ASSIGNED TASK ▸ For the data below, give again exactly the lines from the one containing "Modeller: All structures" through the one containing "Researcher: The first", both ends included, and no others.

::::::::

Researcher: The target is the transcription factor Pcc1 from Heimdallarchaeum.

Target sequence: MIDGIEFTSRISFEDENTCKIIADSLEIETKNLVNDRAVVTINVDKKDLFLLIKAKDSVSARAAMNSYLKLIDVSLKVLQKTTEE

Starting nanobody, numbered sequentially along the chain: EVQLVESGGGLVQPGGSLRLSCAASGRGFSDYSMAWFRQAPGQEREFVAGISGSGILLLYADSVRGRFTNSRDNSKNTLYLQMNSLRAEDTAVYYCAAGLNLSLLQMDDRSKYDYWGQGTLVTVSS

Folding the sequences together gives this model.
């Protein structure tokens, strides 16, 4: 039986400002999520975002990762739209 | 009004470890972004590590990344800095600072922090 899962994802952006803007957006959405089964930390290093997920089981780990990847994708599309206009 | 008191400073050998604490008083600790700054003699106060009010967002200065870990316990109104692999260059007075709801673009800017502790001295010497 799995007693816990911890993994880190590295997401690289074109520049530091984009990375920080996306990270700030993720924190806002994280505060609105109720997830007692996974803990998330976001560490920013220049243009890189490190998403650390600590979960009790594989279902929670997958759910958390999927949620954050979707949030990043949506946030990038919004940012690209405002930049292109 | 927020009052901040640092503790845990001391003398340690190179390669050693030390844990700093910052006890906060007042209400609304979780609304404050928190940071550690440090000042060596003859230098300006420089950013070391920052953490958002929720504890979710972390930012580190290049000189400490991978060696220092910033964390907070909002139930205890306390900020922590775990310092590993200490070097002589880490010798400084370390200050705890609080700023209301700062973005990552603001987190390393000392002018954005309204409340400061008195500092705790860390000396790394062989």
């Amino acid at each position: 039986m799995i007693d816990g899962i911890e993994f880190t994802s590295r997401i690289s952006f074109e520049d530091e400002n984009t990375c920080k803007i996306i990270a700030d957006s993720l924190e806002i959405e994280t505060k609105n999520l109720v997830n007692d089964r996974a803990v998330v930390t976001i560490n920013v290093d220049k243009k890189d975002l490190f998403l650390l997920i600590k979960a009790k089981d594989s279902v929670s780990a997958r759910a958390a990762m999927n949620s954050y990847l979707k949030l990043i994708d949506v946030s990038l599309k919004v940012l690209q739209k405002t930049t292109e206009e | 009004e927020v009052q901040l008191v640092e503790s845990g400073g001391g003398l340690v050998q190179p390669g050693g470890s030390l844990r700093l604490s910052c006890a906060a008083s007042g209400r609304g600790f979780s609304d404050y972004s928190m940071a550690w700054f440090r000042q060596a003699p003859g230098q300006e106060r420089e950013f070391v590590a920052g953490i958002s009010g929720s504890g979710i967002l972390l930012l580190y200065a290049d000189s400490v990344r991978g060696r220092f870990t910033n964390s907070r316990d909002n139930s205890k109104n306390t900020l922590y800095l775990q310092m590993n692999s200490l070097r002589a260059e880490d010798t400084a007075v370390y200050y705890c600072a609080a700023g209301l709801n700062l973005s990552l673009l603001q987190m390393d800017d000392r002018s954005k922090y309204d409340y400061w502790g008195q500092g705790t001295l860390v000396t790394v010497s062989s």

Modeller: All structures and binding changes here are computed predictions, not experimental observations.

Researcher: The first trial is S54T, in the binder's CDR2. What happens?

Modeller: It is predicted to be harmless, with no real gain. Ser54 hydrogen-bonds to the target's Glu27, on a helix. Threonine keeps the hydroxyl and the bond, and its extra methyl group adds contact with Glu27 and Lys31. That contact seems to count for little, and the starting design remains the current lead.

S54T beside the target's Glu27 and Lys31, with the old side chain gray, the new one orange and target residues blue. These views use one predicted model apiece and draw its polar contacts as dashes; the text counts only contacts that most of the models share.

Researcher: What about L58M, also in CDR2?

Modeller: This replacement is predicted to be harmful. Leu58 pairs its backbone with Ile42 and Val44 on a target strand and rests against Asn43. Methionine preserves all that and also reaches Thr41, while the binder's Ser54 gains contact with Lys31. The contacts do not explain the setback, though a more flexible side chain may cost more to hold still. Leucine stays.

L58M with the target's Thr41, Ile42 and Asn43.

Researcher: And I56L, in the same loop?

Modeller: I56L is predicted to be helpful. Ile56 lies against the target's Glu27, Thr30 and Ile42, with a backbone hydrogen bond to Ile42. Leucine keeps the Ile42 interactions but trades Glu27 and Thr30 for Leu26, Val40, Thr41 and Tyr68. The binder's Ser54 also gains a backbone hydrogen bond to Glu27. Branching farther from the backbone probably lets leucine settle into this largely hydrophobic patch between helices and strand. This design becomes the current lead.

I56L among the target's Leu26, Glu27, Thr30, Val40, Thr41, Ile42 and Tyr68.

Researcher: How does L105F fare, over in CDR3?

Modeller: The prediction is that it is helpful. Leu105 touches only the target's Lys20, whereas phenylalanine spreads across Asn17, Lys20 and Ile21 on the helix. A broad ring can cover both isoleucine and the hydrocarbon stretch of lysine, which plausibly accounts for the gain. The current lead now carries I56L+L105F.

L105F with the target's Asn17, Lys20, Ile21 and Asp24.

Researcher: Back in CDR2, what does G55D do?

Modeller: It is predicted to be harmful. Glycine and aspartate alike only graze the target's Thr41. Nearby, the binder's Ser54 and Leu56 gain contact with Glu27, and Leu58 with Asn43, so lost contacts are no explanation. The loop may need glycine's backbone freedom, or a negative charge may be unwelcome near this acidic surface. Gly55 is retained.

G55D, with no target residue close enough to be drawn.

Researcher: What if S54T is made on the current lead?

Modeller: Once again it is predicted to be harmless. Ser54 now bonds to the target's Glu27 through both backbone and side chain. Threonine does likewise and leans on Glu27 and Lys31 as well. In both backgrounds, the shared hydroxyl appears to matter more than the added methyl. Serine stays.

::::::::

FINISHED EXERCISE ▸
Modeller: All structures and binding changes here are computed predictions, not experimental observations.

Researcher: The first trial is S54T, in the binder's CDR2. What happens?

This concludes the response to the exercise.